In a PowerPoint presentation co-authored by Ali’s unit in the Foreign Office, two Islamic political organisations – the Muslim Brotherhood and Jamaat-e-Islami – are represented as “reformist” groups. The presentation, which is used across Whitehall, states: “The root of the reformist movement can be traced to the Muslim Brotherhood and Jamaat-e-Islami, which was orthodox but pragmatic. However, the reformist trends have evolved into a progressive and liberal movement, adapting to their own socio-political context, especially those in Britain.”

This may be the case, but both groups are founded on radical Islamic principles. The brotherhood is committed to establishing an Islamic state and is banned across large parts of the Middle East and Jamaat-e-Islami has introduced sharia law in Pakistan’s North-West Frontier Province.

Ali is also responsible for recommending

a British visa for Yusuf al-Qaradawi, the controversial cleric accused by some of being an apologist for suicide bombers in Palestine and Iraq.

Ali is one of the rare successes in the government’s drive to recruit bright young Muslims to senior positions within Whitehall.

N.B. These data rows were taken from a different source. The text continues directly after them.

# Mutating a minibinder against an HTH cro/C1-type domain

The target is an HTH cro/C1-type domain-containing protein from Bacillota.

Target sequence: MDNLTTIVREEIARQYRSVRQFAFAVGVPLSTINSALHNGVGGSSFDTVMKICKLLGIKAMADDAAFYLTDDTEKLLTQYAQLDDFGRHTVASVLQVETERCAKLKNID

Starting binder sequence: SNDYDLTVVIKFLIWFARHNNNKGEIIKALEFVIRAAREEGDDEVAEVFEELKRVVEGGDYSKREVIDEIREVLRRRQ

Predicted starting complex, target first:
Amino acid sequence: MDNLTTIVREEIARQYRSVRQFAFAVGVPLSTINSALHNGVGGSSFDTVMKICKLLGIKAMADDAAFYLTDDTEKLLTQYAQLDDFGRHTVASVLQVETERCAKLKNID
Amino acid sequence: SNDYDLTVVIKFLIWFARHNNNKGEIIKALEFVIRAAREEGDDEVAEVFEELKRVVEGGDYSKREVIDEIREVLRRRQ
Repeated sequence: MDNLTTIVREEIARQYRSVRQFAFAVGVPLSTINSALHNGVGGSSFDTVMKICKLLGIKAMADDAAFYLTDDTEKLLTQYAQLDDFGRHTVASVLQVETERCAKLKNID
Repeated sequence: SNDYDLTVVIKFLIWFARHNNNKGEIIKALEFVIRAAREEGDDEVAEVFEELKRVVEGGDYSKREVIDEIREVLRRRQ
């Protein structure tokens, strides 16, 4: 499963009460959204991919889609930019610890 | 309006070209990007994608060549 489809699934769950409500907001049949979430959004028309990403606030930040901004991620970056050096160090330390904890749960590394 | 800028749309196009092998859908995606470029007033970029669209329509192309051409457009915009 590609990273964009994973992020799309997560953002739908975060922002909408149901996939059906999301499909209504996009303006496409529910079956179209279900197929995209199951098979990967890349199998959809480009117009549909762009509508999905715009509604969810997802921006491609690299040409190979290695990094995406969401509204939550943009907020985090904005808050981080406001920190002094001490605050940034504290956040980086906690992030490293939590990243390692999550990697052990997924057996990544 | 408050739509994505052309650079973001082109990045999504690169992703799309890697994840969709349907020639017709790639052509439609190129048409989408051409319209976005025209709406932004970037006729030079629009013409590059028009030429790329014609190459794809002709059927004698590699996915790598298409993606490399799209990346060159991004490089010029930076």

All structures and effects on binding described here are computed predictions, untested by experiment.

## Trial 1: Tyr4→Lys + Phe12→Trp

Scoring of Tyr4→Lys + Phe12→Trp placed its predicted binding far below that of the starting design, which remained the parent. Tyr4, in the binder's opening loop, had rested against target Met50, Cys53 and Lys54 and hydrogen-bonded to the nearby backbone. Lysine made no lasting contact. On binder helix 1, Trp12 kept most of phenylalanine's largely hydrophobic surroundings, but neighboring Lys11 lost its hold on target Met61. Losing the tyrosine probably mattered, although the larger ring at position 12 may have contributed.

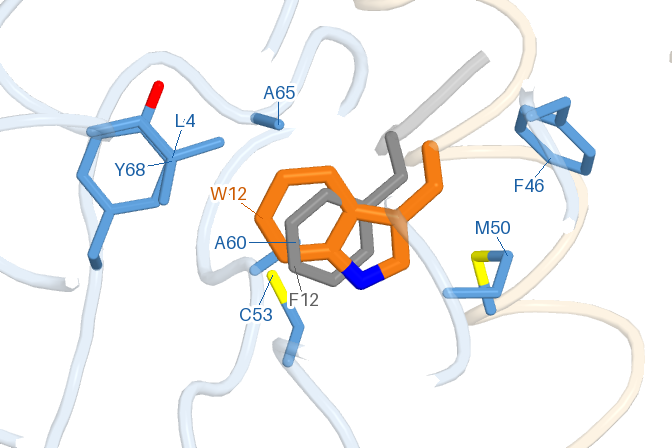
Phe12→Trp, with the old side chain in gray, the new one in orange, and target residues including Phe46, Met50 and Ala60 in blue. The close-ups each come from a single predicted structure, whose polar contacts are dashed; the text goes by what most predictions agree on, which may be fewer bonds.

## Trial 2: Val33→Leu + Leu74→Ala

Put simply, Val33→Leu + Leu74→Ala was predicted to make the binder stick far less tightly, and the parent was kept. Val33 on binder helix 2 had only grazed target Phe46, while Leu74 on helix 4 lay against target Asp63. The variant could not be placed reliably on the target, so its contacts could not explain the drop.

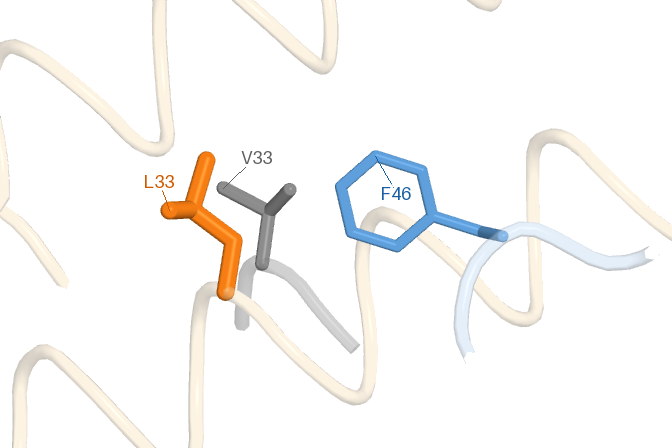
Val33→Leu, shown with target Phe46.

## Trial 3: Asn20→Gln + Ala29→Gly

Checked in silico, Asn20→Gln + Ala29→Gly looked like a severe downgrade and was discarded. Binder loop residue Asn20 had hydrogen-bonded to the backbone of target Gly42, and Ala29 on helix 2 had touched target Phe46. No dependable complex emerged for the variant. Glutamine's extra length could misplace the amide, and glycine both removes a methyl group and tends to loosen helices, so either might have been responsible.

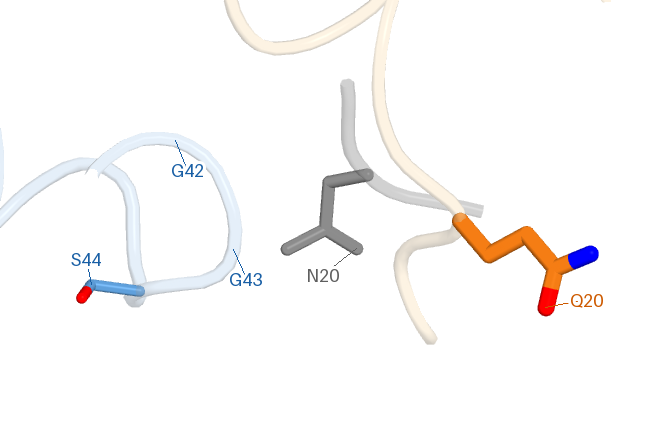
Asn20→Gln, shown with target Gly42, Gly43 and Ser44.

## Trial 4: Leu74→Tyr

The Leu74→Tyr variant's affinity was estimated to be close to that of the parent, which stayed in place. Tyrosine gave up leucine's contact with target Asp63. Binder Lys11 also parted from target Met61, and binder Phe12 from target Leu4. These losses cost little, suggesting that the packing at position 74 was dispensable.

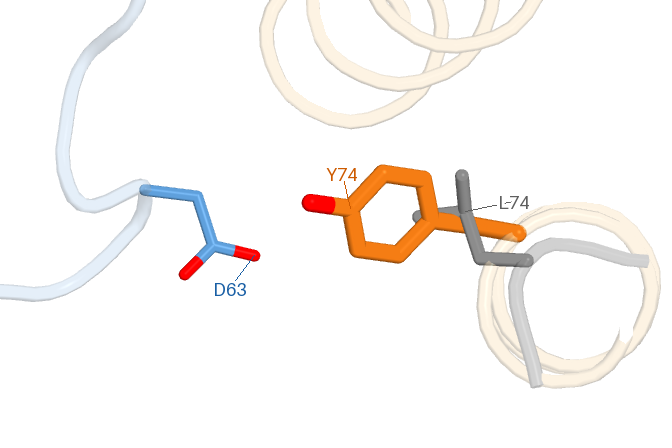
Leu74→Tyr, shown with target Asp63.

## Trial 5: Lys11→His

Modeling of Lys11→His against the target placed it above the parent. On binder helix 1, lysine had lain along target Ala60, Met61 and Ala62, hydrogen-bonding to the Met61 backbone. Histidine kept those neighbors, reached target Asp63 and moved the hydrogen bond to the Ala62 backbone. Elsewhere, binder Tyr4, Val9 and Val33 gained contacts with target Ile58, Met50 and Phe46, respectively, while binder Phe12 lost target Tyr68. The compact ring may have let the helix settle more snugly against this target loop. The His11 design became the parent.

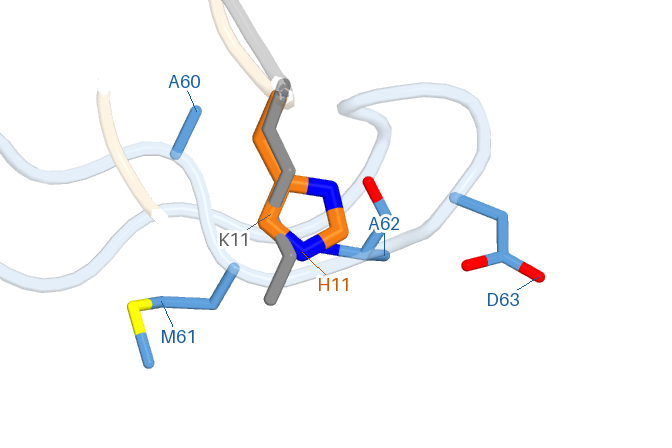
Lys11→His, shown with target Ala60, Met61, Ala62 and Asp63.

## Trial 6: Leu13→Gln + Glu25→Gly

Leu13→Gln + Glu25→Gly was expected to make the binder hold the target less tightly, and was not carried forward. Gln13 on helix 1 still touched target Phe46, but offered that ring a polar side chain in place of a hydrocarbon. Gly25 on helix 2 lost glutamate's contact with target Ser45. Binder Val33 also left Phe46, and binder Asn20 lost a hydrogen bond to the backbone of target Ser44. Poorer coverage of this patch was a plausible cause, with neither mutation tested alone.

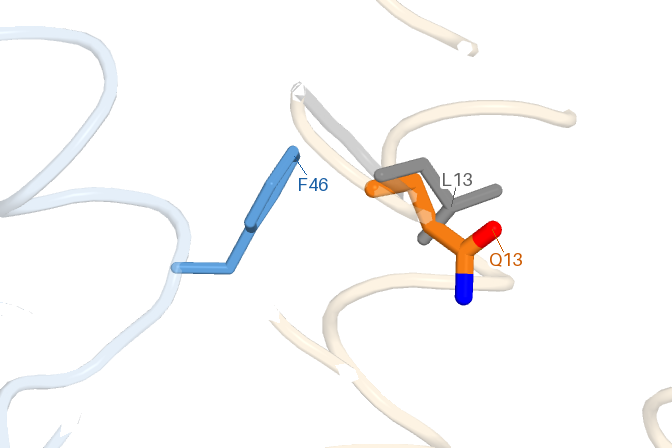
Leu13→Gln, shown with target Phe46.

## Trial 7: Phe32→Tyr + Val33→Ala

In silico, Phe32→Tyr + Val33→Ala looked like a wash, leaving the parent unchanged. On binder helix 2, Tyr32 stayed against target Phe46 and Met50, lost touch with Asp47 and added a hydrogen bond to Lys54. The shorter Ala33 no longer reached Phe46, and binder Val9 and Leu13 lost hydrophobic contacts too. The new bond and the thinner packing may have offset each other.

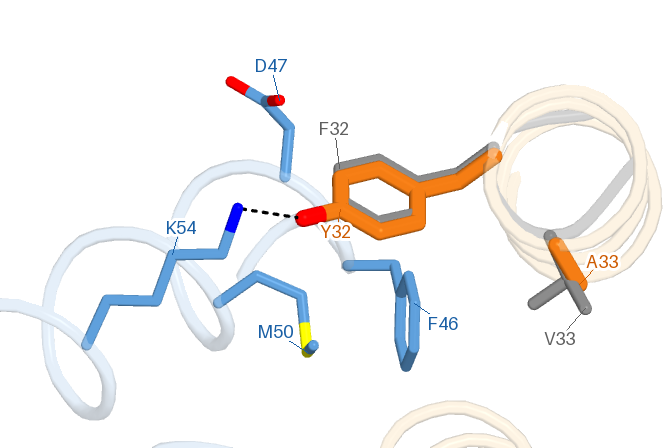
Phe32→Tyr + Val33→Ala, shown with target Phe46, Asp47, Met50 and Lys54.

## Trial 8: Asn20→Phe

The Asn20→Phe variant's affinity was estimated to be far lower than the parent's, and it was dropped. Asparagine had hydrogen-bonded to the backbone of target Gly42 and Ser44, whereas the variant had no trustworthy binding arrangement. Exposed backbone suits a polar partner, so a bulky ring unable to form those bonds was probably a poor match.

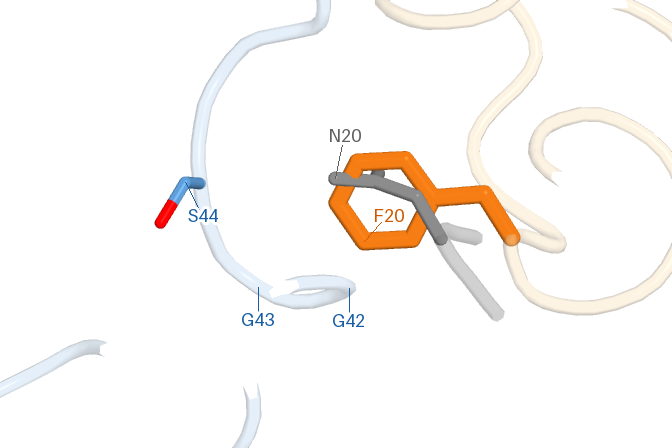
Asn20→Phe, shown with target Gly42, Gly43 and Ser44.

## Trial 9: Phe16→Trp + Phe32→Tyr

In choosing advisers, ministers are in a dilemma: when does understanding of a radical mindset turn into sympathy? Straw sees Ali as a young man of rare energy and talent – so much so, that he was recruited to help with the Labour Party’s general election campaign among Muslims.

But it is unlikely that his employers are aware of the early writings of their Islamic issues adviser. Writing in the radical Islamic student magazine Student Re-Present immediately after the events of 11 September 2001, Ali stated: “It is a paradox of the American system, indeed of the history of the western nation states, that the non-white world has been terrorised in the name of freedom. If you are not white, you are most likely to be ‘liberated’ through bombings, massacres and chaos. Welcome to terrorism as a liberating force. Welcome to civilisation – western style.” In a separate article he accused the Indian government of failing to protect Muslims from torture, massacre, murder and burnings.

In recent months, a number of high-profile leaks on the issue of Muslim engagement with mainstream society have caused embarrassment to the government. These include a letter from the FCO permanent secretary Michael Jay, suggesting that British foreign policy was alienating British Muslims.

The issue is unsettling MPs. The former Europe minister Denis MacShane has expressed concern that the Foreign Office may be concentrating on forging links with radical religious figures in its search for a solution to Muslim alienation. Louise Ellman, Labour MP for Liverpool Riverside, has told the NS she intends to investigate Ali’s role in drawing up government policy towards British Muslims.